FRB(米国連邦準備制度理事会)の動向を中心に米国経済をウォッチし続けるみずほ総合研究所の小野亮主席エコノミスト。今後の経済動向には大きく二つの道筋が考えられるという。
みずほ総合研究所主席エコノミスト 小野 亮
大統領選挙の結果が出た翌日以降、世界的な株式の上昇相場になったが、カギとなったのはトランプ氏の勝利宣言だ。物腰が穏やかで融和的な内容だったため安心感が広がった。
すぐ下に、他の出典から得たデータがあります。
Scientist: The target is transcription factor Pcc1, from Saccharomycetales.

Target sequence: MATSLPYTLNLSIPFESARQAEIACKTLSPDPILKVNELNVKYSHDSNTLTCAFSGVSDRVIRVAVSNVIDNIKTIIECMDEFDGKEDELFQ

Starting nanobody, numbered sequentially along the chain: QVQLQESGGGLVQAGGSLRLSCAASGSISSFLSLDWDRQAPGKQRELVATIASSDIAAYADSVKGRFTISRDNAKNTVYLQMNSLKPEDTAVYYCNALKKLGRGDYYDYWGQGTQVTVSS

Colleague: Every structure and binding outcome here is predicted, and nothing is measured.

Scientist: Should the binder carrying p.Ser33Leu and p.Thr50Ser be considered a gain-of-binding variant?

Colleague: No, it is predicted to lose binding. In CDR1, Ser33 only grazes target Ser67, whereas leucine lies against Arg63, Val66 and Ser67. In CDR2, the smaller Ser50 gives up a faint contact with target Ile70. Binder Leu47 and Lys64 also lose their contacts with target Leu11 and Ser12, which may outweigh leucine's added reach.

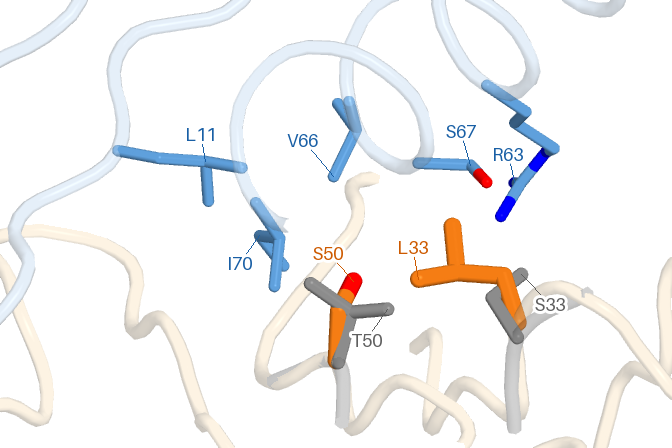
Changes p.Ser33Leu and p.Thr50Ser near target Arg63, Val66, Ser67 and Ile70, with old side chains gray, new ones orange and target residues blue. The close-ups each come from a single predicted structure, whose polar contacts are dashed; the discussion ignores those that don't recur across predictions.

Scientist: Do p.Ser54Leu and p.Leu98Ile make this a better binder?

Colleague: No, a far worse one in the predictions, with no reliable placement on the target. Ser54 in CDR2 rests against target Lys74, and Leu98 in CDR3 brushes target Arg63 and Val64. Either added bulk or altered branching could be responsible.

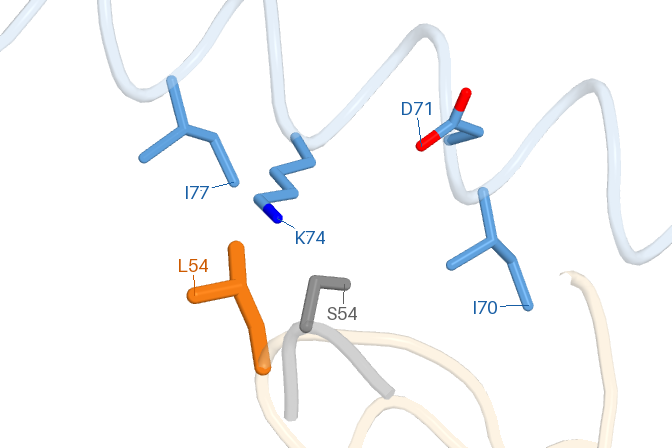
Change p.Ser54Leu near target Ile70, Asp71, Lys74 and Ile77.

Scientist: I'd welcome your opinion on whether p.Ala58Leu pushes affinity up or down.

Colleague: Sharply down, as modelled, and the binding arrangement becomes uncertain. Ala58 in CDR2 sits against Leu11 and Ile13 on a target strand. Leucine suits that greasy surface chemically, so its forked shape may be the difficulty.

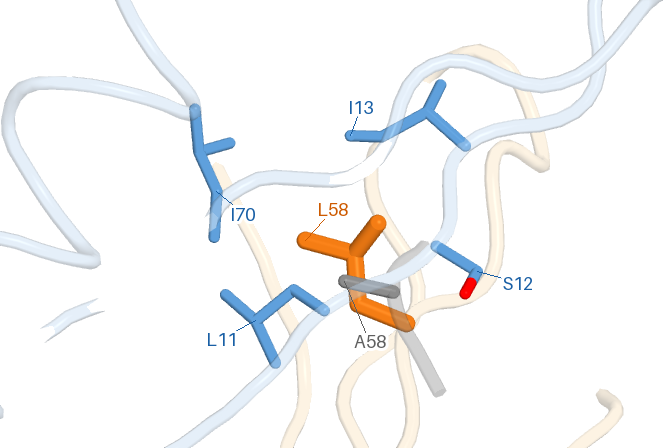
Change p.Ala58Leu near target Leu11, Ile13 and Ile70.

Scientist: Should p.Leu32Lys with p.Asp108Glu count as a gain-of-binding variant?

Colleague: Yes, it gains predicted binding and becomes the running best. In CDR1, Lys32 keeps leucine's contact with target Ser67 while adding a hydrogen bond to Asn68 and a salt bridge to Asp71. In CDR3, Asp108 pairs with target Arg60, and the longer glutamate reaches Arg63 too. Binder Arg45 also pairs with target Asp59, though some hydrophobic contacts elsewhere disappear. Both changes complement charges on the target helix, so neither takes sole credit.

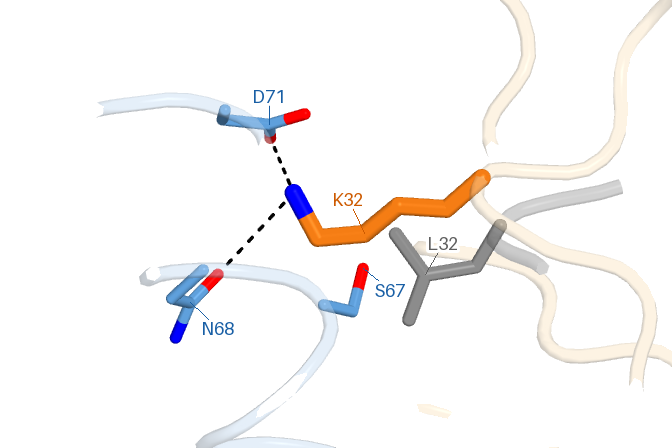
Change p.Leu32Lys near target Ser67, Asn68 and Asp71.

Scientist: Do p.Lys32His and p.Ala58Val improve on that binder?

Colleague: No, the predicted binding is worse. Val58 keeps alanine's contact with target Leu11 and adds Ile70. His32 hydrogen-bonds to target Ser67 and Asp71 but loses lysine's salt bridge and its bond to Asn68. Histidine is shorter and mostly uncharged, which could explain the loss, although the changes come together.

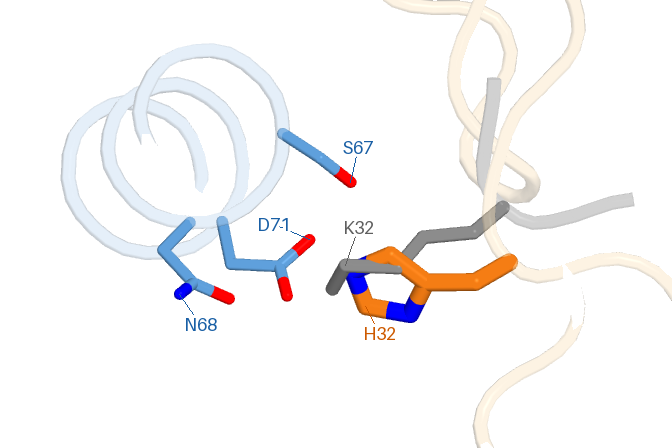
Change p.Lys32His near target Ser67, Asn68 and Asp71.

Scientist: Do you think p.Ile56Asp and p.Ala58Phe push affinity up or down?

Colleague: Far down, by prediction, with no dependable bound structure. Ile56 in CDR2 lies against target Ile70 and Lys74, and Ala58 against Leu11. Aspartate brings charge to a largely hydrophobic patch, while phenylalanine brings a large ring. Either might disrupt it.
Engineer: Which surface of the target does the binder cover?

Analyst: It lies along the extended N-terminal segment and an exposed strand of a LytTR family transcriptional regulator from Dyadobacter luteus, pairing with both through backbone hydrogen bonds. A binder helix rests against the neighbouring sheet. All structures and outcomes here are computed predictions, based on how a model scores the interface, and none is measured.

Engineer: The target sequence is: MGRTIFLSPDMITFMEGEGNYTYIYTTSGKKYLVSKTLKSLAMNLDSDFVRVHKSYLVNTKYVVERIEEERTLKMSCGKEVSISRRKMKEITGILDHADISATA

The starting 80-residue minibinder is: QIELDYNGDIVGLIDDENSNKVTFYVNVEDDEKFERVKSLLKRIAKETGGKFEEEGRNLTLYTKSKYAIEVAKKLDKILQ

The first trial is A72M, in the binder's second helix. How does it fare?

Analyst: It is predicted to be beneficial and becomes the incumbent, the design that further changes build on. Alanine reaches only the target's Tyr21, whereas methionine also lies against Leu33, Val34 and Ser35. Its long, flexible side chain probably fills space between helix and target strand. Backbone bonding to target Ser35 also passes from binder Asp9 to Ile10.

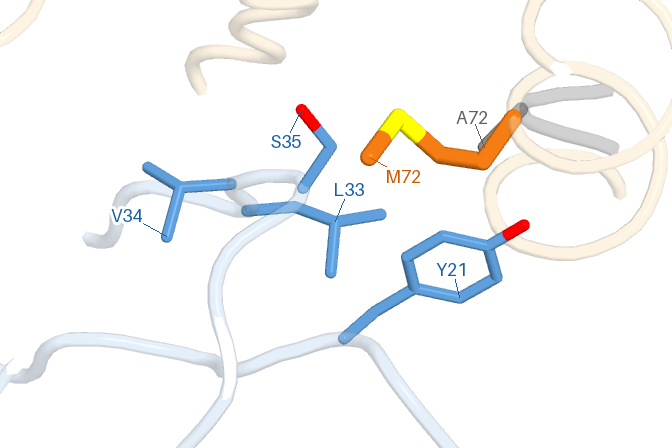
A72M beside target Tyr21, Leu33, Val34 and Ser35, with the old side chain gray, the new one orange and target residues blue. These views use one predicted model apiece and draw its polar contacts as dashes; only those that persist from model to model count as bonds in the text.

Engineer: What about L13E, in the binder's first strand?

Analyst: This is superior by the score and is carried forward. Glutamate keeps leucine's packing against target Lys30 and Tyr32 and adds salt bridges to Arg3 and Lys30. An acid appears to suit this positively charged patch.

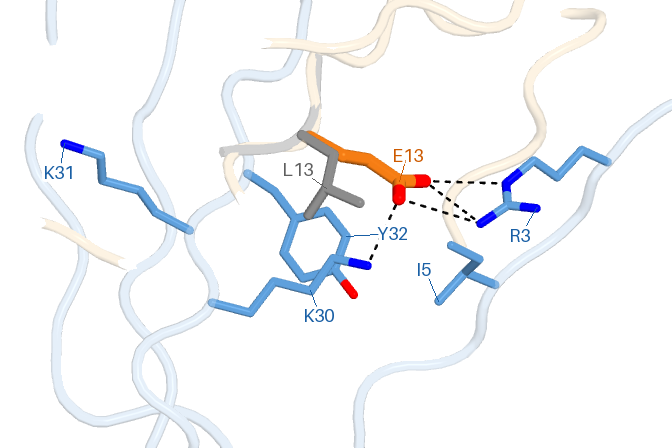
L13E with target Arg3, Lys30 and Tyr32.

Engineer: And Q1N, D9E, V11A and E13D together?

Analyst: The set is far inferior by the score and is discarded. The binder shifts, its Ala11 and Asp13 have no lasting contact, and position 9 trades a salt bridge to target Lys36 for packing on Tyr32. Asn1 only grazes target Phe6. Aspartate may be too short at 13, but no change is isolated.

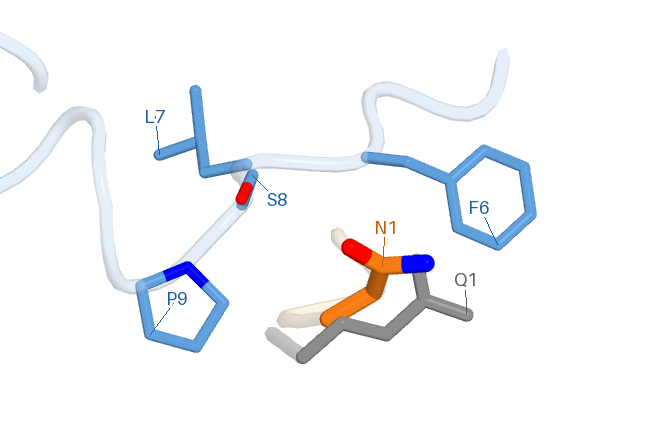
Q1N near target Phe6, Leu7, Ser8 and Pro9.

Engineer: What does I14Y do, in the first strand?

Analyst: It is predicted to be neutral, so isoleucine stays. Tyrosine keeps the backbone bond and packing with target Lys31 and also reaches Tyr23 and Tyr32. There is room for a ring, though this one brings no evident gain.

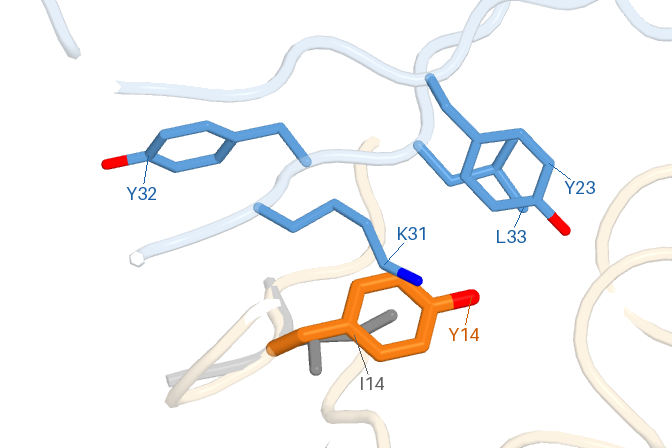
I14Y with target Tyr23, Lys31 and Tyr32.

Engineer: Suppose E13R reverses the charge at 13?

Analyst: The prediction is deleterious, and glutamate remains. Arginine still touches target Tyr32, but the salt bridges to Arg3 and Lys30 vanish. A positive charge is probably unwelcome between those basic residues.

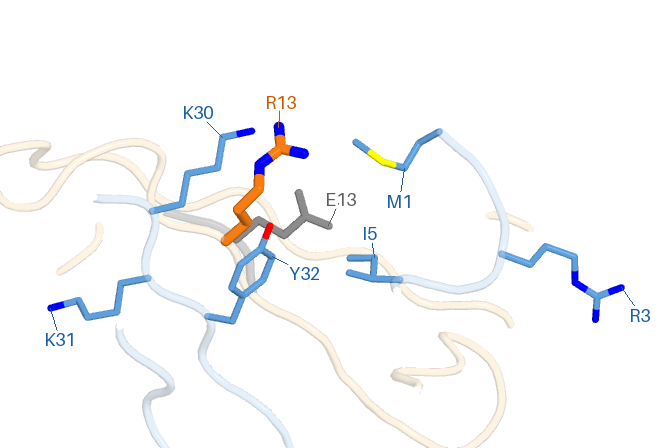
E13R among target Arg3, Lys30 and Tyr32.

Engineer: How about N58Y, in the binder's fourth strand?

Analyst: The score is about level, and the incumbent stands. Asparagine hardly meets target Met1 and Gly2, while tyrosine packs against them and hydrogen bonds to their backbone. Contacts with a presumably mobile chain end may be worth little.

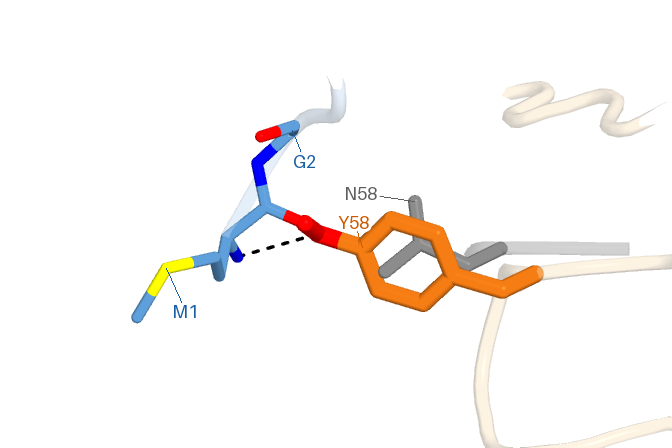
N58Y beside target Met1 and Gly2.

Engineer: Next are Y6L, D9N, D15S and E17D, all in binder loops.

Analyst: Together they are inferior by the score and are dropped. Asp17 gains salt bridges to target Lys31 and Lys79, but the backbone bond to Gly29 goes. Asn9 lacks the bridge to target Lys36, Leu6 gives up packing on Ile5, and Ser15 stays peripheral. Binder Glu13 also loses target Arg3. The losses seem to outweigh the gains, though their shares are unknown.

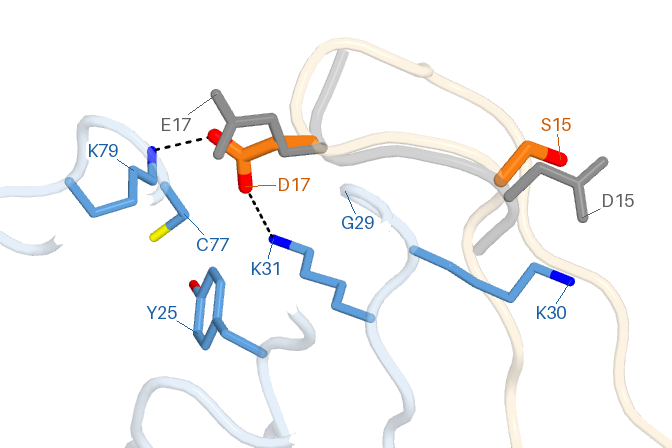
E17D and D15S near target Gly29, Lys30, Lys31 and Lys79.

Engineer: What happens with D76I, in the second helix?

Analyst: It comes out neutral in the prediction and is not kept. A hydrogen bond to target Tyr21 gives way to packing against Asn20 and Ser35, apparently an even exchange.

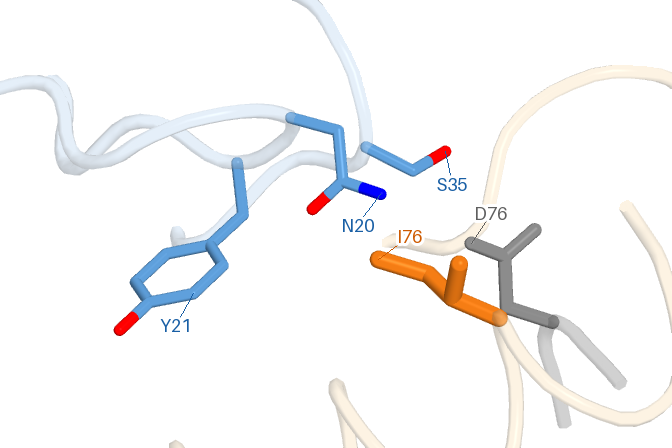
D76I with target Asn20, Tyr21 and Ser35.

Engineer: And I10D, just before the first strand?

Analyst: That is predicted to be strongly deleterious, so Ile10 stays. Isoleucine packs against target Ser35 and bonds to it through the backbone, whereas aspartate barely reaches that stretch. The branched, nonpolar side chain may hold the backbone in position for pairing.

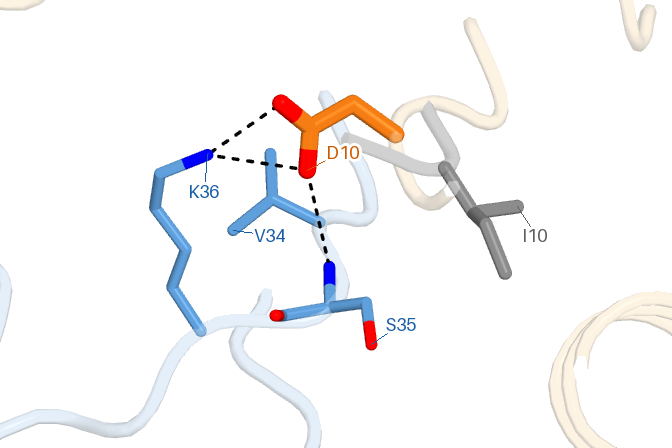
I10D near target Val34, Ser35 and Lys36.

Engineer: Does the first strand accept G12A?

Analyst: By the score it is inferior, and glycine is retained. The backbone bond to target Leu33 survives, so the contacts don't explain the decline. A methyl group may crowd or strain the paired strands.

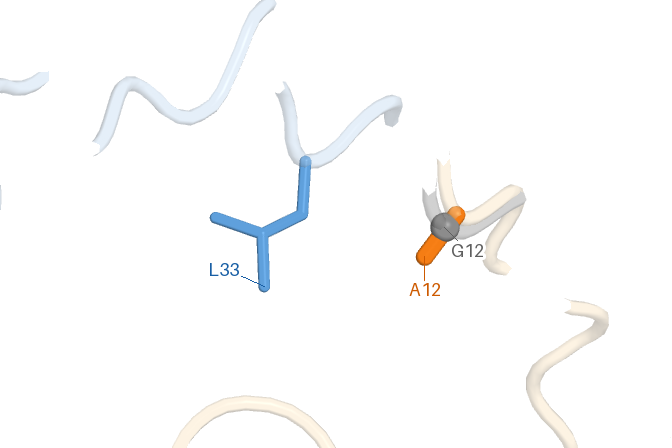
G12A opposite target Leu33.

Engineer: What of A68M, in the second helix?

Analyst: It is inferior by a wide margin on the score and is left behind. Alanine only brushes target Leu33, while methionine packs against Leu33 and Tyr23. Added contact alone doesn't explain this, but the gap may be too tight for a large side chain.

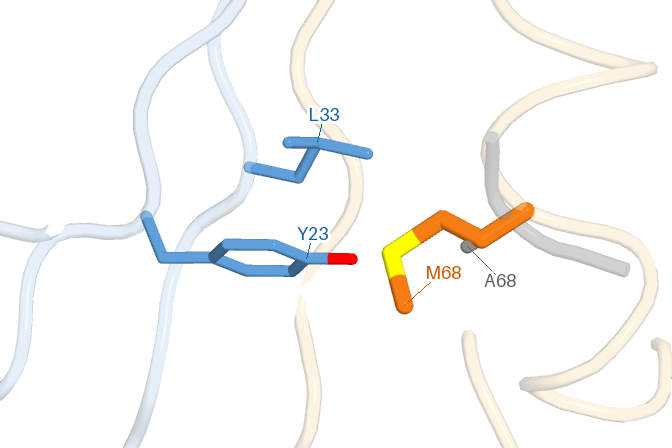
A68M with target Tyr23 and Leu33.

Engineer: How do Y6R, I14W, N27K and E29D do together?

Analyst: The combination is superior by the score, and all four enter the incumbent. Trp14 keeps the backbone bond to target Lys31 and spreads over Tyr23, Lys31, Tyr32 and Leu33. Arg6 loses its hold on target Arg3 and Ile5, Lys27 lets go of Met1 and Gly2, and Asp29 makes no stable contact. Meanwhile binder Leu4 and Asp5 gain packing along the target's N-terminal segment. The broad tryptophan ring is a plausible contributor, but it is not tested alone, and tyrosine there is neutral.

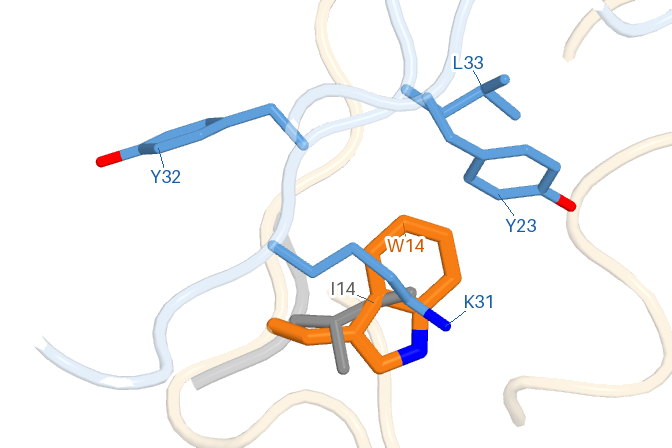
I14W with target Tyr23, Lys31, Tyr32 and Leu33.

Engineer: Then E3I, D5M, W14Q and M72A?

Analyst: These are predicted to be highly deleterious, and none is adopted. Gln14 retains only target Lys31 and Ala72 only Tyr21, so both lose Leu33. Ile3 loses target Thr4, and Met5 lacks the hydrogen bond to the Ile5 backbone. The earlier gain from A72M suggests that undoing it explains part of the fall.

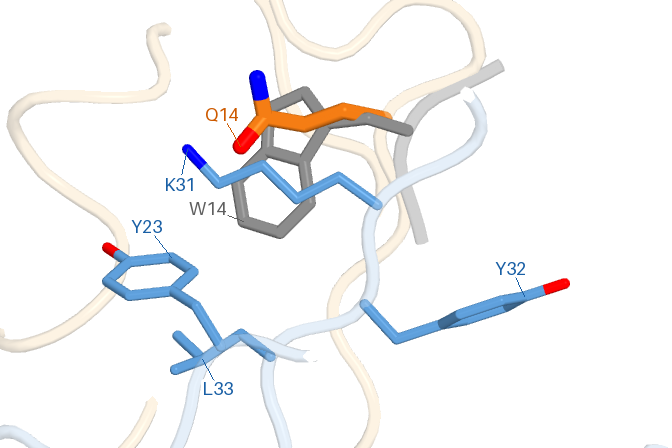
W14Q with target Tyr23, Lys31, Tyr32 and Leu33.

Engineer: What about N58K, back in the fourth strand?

これで市場が、トランプ氏の政策のいいところを見ようという流れになった。
具体的には大型減税、国防費とインフラ投資の増大で景気が押し上げられるという期待感がある。楽観主義に立つと、来年の議会は共和党の過半数支配でスムーズに進み、夏には2018年度予算が決まる。来年10〜12月には国防費がドンと増え、18年1月以降は減税も始まる。減税はブッシュ(子)政権時代のように遡及措置によって、来年夏から小切手で還付することもありうる。
減税と歳出規模だけで米国のGDP(国内総生産)を瞬間風速で約2%押し上げる。19年度も1%程度押し上げそうだ。
賃金上昇やドル高が進むが2年後にはガス欠状態に
オバマ政権から完全雇用という遺産を受け継いでいることも無視できない。これで景気対策が打たれれば雇用が一段と引き締まって賃金は上がり、トランプ氏の支持層である「忘れられた人たち」の所得も増えるだろう。
とすれば、あえて貿易の保護主義政策を打つ必要はないかもしれないと楽観論者は見ている。賃金上昇によるインフレを減殺するドル高をトランプ氏が容認すれば、長期金利は上がり、ドル高が進むだろう。1980年代のレーガノミクスを想起させる。